「約炮根本就不是個事兒嘛!我也是弄了很久才想通,但我跟你說,一開始我真的是想輕鬆做一部愛情片。」

三小?眼前這位曾拍出《女朋友。男朋友》、《血觀音》、《天橋上的魔術師》的導演,突然說想要拍個輕鬆的愛情片?我猜想是不是《天橋上的魔術師》太難拍出了PTSD啊,否則我才不信楊雅喆想拍什麼「輕鬆的愛情片」。

「但你怎麼可能只做一個輕鬆的愛情片,你看看你過去拍的片,都不輕鬆啊!」楊雅喆的鬼話,我才不信!
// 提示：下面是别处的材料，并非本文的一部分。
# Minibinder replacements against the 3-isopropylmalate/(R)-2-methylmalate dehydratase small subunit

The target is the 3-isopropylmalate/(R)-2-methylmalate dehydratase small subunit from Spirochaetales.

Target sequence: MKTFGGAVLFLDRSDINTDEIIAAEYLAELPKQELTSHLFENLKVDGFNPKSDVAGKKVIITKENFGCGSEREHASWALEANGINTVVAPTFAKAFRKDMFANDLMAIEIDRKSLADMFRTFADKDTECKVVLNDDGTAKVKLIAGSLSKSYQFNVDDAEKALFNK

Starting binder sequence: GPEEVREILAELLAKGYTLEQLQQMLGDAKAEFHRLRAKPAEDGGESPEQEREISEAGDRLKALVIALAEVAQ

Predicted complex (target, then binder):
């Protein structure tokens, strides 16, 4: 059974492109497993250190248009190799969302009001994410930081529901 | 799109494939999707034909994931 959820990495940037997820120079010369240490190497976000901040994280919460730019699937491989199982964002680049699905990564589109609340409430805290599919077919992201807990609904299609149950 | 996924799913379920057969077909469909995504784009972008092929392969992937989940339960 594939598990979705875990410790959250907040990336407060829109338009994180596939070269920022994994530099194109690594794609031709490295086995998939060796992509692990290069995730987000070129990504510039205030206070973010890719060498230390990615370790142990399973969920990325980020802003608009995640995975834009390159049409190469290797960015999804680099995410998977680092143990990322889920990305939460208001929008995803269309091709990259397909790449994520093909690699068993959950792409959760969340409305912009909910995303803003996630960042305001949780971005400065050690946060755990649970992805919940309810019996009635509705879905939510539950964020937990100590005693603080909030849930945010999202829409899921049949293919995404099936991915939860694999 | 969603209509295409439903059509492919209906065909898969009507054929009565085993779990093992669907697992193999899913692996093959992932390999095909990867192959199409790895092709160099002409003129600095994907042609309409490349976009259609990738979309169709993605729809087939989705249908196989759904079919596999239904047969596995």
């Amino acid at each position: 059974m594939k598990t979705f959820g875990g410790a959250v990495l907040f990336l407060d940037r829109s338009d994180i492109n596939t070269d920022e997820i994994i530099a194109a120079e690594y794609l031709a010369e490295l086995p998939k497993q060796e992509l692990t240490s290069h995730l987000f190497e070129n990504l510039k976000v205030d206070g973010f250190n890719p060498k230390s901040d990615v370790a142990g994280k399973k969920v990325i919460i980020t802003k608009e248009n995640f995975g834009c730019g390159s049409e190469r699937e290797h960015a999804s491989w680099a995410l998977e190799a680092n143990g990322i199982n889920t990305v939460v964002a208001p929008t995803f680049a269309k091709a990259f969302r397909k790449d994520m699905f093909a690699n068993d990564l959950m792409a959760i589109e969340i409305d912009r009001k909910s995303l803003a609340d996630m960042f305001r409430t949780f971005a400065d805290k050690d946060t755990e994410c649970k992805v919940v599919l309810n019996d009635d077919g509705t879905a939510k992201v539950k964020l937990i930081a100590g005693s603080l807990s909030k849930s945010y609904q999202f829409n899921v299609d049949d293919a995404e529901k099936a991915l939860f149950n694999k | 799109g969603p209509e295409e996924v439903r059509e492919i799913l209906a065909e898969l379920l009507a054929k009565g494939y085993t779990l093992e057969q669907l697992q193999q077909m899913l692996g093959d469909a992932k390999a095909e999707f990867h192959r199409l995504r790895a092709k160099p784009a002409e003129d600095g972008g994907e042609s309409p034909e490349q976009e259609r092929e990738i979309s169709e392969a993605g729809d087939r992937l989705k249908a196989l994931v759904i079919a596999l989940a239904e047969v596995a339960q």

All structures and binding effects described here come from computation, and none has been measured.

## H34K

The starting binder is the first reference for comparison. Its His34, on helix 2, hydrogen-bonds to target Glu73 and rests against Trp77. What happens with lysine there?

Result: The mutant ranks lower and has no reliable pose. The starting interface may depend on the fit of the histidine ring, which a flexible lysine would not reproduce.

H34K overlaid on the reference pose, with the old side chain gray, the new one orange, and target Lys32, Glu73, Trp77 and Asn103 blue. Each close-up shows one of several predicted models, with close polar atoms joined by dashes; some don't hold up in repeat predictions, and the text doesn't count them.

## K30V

「那你看看你寫稿的樣子,你幹嘛搞那麼難飛去坎城寫文章。你就不能簡單寫個花籃文嗎?」疑?楊雅喆怎麼突然反問我。

「就不行啊!」被逼急了,我也不知道我在說什麼,相煎何太急。

「那你幹嘛不寫個花籃文,例如『《破浪男女》真的是我看過......』。」楊雅喆還在繼續。

「那樣很無聊啦,就不好玩啊。」我回;「所以啊,你懂我的感覺嘛。」楊雅喆說。

「我懂我懂,但我的意思是,你怎麼會覺得自己有辦法做一個無聊的輕鬆愛情片啊。」我還不死心,想回到一開始的提問。

「給我錢!我就做!」楊雅喆笑著放出大絕招了。

然後我們一起笑了,我心想,眼前這個人真的是楊雅喆,他就是那種會跟你講大實話的導演,一如他的作品,先無論好壞、喜歡與否,但我總能看見他對作品、對自己、對觀眾的誠實。
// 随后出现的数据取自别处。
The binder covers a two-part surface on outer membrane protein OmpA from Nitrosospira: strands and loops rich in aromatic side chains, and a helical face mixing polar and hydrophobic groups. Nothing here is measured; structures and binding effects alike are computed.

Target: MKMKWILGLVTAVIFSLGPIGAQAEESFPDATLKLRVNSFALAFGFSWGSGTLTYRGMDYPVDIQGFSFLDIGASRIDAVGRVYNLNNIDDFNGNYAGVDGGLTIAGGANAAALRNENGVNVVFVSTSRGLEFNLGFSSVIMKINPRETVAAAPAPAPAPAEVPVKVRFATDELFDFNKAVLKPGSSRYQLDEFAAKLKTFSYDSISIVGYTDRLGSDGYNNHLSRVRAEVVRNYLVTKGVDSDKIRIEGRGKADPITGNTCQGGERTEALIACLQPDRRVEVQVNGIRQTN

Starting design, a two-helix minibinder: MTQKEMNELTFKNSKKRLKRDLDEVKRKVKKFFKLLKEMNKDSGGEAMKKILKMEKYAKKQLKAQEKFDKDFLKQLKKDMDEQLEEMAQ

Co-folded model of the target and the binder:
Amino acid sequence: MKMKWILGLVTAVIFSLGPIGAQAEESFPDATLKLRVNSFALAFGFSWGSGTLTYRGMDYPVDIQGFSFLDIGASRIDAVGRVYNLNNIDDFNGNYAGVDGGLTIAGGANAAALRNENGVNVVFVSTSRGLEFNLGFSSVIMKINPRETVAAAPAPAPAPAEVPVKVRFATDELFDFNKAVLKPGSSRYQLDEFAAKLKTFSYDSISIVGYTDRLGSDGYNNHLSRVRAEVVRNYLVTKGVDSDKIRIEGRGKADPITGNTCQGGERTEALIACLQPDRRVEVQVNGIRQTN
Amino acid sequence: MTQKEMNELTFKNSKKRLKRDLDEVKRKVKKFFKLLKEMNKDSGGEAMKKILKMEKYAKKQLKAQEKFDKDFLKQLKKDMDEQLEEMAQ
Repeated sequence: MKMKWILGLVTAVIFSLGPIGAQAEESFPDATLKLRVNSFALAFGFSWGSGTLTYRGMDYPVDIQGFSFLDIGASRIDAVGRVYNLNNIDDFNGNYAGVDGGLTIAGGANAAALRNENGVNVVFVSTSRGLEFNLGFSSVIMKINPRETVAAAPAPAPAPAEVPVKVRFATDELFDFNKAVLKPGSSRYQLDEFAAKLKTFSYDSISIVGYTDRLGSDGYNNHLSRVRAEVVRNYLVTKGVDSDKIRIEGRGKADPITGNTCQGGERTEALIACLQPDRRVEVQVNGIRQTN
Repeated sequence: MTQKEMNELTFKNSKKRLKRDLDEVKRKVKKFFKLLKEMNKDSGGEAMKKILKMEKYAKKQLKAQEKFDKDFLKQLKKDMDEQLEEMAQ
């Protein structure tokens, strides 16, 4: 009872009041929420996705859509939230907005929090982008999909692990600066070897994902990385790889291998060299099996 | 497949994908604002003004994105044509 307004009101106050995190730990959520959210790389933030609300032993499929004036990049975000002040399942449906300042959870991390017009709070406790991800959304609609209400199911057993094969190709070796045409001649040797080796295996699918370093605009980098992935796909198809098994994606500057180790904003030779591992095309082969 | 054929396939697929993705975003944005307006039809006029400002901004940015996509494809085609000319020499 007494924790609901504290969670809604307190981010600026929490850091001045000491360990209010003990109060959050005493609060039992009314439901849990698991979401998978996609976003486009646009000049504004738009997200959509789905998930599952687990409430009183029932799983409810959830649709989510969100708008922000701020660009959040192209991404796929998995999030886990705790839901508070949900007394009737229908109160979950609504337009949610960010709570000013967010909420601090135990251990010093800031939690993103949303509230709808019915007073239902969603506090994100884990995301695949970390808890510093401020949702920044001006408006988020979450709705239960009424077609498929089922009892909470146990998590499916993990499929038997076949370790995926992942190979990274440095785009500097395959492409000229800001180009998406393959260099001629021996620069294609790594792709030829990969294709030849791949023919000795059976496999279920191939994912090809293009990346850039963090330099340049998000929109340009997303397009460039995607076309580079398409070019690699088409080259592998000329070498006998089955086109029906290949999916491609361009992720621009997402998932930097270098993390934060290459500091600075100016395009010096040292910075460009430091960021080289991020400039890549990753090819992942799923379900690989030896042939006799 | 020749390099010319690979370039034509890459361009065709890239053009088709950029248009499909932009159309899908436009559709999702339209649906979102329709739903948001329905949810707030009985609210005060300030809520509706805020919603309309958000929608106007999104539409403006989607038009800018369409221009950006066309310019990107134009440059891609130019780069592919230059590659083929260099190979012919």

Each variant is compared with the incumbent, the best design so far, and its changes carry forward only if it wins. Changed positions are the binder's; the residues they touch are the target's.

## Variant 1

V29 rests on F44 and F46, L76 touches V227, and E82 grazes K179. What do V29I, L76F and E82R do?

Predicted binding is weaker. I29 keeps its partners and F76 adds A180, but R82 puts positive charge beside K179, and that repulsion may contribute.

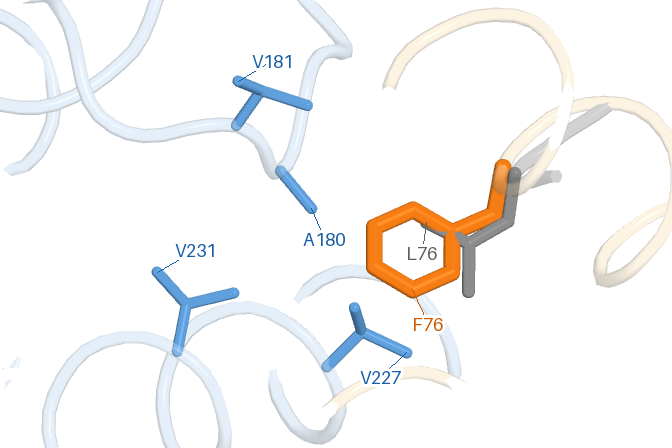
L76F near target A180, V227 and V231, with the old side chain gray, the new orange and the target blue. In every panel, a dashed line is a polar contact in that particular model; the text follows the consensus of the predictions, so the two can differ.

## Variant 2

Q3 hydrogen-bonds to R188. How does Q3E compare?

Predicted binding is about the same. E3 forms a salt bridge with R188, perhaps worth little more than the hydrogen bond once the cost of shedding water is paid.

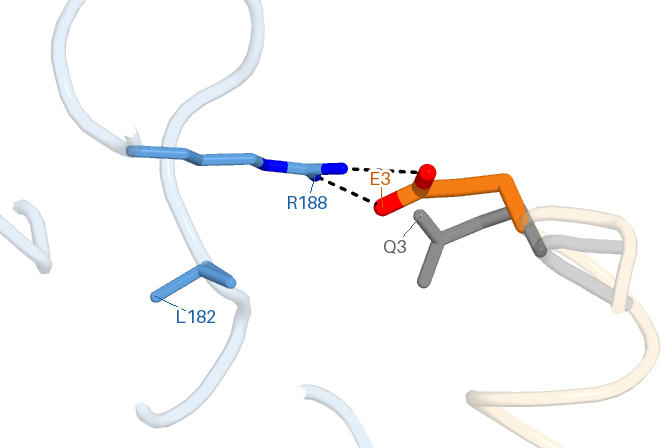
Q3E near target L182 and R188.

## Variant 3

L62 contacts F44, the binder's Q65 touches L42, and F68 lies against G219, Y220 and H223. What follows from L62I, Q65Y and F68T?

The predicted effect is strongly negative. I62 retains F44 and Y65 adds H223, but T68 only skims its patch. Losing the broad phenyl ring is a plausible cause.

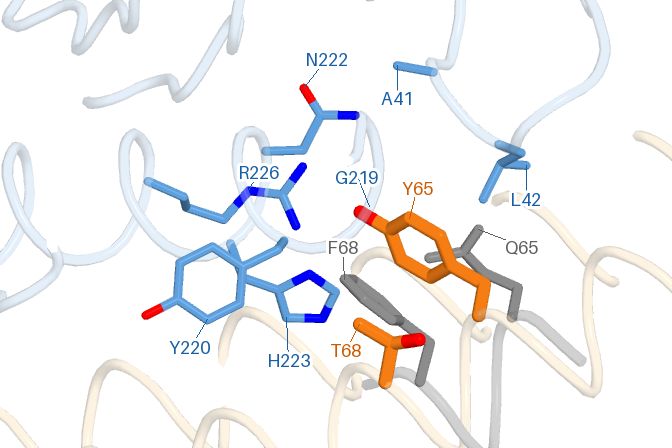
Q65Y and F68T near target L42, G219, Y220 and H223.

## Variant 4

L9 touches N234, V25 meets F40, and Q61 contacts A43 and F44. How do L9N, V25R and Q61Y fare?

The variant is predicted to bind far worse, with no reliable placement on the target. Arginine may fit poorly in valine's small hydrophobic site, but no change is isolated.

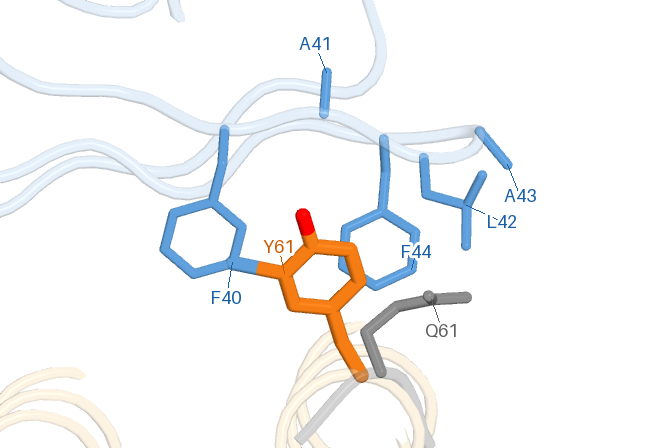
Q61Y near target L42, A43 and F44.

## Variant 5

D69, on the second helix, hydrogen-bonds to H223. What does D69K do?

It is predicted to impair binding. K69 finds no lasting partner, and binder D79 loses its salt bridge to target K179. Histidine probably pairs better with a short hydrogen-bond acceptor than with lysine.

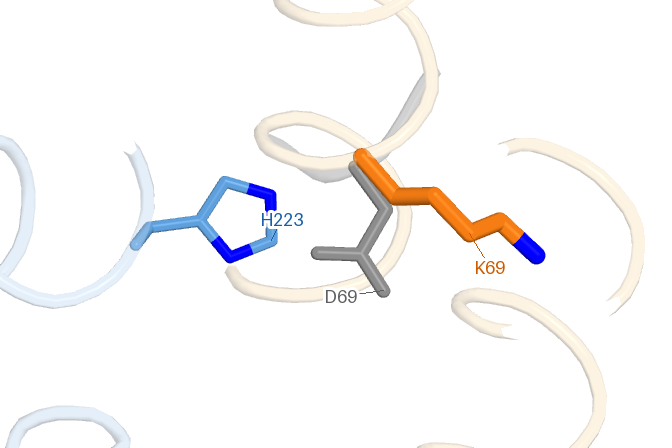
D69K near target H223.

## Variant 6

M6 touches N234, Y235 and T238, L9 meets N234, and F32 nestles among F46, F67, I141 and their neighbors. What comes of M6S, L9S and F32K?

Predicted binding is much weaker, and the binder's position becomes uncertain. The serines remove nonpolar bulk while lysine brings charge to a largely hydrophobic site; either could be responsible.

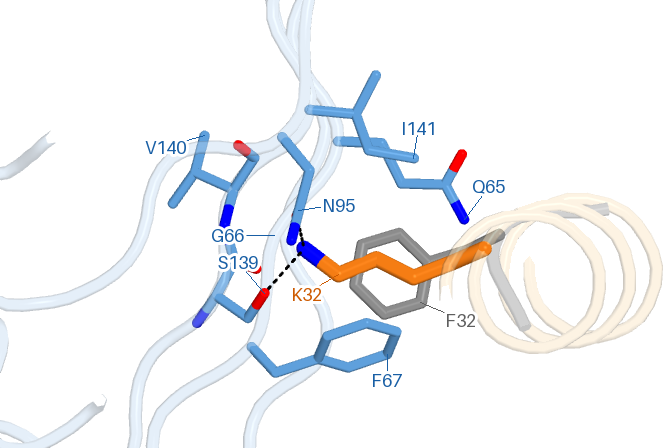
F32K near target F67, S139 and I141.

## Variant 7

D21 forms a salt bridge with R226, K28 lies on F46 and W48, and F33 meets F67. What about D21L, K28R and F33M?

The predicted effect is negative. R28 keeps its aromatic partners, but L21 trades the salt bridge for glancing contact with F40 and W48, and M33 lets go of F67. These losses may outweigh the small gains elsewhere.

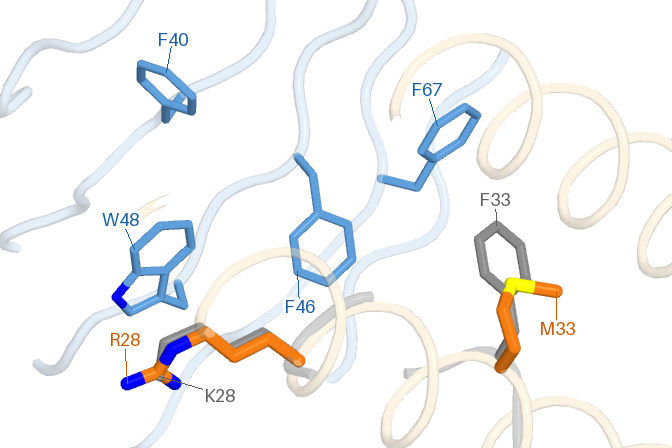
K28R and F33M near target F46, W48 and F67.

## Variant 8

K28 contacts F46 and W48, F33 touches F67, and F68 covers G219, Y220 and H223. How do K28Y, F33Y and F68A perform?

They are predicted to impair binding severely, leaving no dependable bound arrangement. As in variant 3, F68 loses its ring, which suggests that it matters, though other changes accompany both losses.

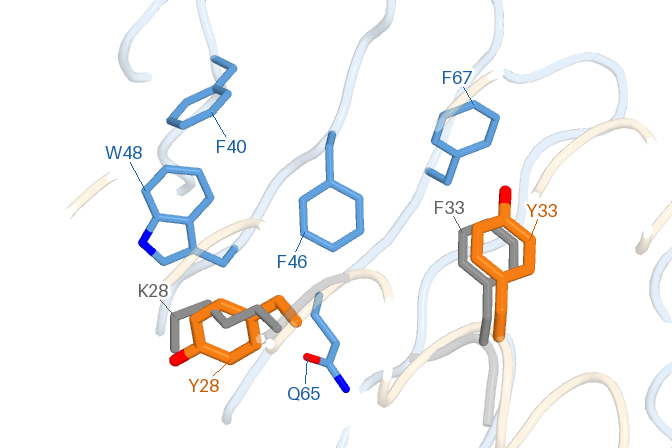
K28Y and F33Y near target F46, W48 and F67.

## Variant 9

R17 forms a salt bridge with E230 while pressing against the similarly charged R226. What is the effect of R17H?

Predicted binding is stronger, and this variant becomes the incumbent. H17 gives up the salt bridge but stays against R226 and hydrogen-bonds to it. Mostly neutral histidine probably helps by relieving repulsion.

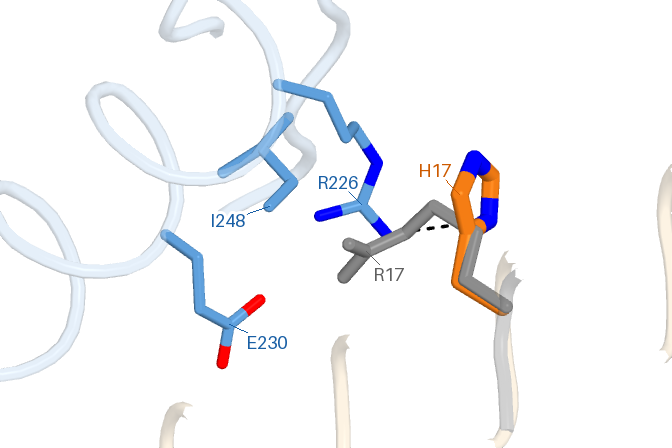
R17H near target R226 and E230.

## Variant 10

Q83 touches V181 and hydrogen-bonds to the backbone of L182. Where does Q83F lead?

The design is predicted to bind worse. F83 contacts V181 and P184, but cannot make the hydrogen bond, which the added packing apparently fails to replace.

回憶起我對楊雅喆印象深刻的影像作品,在《囧男孩》「隔代教養」的困境中,感受小屁孩們的天真爛漫;在《女朋友。男朋友》「野百合學運」的青春騷動中,與林美寶攜手成長,共同悲喜;在《血觀音》「劉邦友命案」、「新瑞都開發案」的不公不義中,貼近女性的浪潮暗湧;在《天橋上的魔術師》中在面對國民黨的肅殺歷史高喊「幹死威權」,同時還能讓觀眾在時代大旗之下,看見對小人物們的用情至深——綜觀楊雅喆當時的影像深處,命題皆扣準社會脈動,而後直搗人與人關係的柔軟彼方。
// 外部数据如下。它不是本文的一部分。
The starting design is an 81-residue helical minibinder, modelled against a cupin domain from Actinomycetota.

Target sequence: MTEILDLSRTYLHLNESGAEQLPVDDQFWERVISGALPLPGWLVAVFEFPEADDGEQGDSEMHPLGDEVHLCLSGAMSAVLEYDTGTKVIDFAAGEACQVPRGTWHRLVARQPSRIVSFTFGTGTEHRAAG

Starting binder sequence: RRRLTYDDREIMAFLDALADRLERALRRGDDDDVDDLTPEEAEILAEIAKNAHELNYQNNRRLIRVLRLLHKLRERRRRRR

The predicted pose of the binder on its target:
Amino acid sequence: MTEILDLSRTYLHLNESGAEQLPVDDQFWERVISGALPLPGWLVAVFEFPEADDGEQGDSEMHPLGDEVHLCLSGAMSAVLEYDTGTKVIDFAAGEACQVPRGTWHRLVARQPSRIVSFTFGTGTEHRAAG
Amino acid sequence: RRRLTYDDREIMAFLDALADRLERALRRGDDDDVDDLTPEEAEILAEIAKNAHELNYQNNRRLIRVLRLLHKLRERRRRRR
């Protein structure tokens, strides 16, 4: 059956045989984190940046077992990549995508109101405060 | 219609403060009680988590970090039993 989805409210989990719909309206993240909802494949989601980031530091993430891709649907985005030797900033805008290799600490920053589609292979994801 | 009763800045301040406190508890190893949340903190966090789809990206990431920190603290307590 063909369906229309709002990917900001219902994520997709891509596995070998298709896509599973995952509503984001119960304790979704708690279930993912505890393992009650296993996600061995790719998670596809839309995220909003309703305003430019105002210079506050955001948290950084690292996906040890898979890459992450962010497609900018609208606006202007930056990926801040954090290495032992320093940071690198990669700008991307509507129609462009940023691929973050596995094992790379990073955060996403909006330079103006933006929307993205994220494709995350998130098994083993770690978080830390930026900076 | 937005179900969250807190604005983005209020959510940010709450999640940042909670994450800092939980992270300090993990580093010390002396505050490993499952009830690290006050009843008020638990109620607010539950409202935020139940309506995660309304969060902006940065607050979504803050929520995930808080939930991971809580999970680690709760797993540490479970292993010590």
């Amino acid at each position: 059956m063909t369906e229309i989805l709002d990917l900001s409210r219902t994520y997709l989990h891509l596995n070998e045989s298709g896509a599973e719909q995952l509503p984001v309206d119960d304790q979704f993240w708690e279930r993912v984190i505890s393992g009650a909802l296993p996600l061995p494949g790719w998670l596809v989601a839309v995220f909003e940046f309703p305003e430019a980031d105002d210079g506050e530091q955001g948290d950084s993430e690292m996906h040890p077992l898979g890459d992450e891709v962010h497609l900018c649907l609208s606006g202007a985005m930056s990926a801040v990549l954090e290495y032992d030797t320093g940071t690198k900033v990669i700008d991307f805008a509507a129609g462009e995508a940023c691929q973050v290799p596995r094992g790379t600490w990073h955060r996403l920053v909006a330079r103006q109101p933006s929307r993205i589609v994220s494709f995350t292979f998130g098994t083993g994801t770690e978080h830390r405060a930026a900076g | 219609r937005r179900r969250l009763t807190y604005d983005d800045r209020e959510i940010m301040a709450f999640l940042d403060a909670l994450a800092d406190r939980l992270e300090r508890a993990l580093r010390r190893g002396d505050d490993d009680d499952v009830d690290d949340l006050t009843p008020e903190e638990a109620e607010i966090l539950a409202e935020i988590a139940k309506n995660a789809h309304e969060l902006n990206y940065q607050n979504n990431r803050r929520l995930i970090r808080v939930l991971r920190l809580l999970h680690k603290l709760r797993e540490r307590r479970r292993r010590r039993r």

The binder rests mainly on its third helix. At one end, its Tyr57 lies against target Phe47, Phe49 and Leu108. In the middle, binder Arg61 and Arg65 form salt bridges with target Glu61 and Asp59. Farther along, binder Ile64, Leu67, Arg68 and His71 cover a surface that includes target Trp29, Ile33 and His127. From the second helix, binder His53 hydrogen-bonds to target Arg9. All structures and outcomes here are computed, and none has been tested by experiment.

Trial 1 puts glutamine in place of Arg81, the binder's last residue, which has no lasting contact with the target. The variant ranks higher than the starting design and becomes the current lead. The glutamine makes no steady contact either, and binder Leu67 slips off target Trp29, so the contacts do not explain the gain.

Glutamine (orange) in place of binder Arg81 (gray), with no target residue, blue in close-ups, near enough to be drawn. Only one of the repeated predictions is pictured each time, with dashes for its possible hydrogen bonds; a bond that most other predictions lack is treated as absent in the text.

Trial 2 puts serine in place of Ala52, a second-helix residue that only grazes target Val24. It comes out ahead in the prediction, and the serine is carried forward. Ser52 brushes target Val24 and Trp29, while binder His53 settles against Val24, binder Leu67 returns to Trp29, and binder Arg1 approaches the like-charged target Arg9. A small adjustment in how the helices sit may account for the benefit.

而三年前,當我和楊雅喆好好坐下來,專訪聊著《天橋上的魔術師》的種種時,他在我的眼中,是在這些「暴烈控訴」中還能窺見「可愛溫柔」的鐵漢柔情;三年後的盛夏,楊雅喆回歸大銀幕,我們再次好好坐下來,專訪聊著《破浪男女》的種種——楊雅喆的影像不談大敘事的社會樣貌了,而是更關注於個人「心動」的啟蒙瞬間、試圖觸撫個人「記憶」的深處創傷。

這次,楊雅喆對自己的誠實是,其實內心知道,自己做不了輕鬆的愛情片,即使一開始想,但真的不甘無趣,「《破浪男女》原本真的沒有這樣談性,但我想到普通的愛情電影又發火;只要一變成可口的愛情故事我就發怒,覺得好像誰來拍都一樣,我拍了要幹嘛,我又沒有別人做得那麼生離死別」。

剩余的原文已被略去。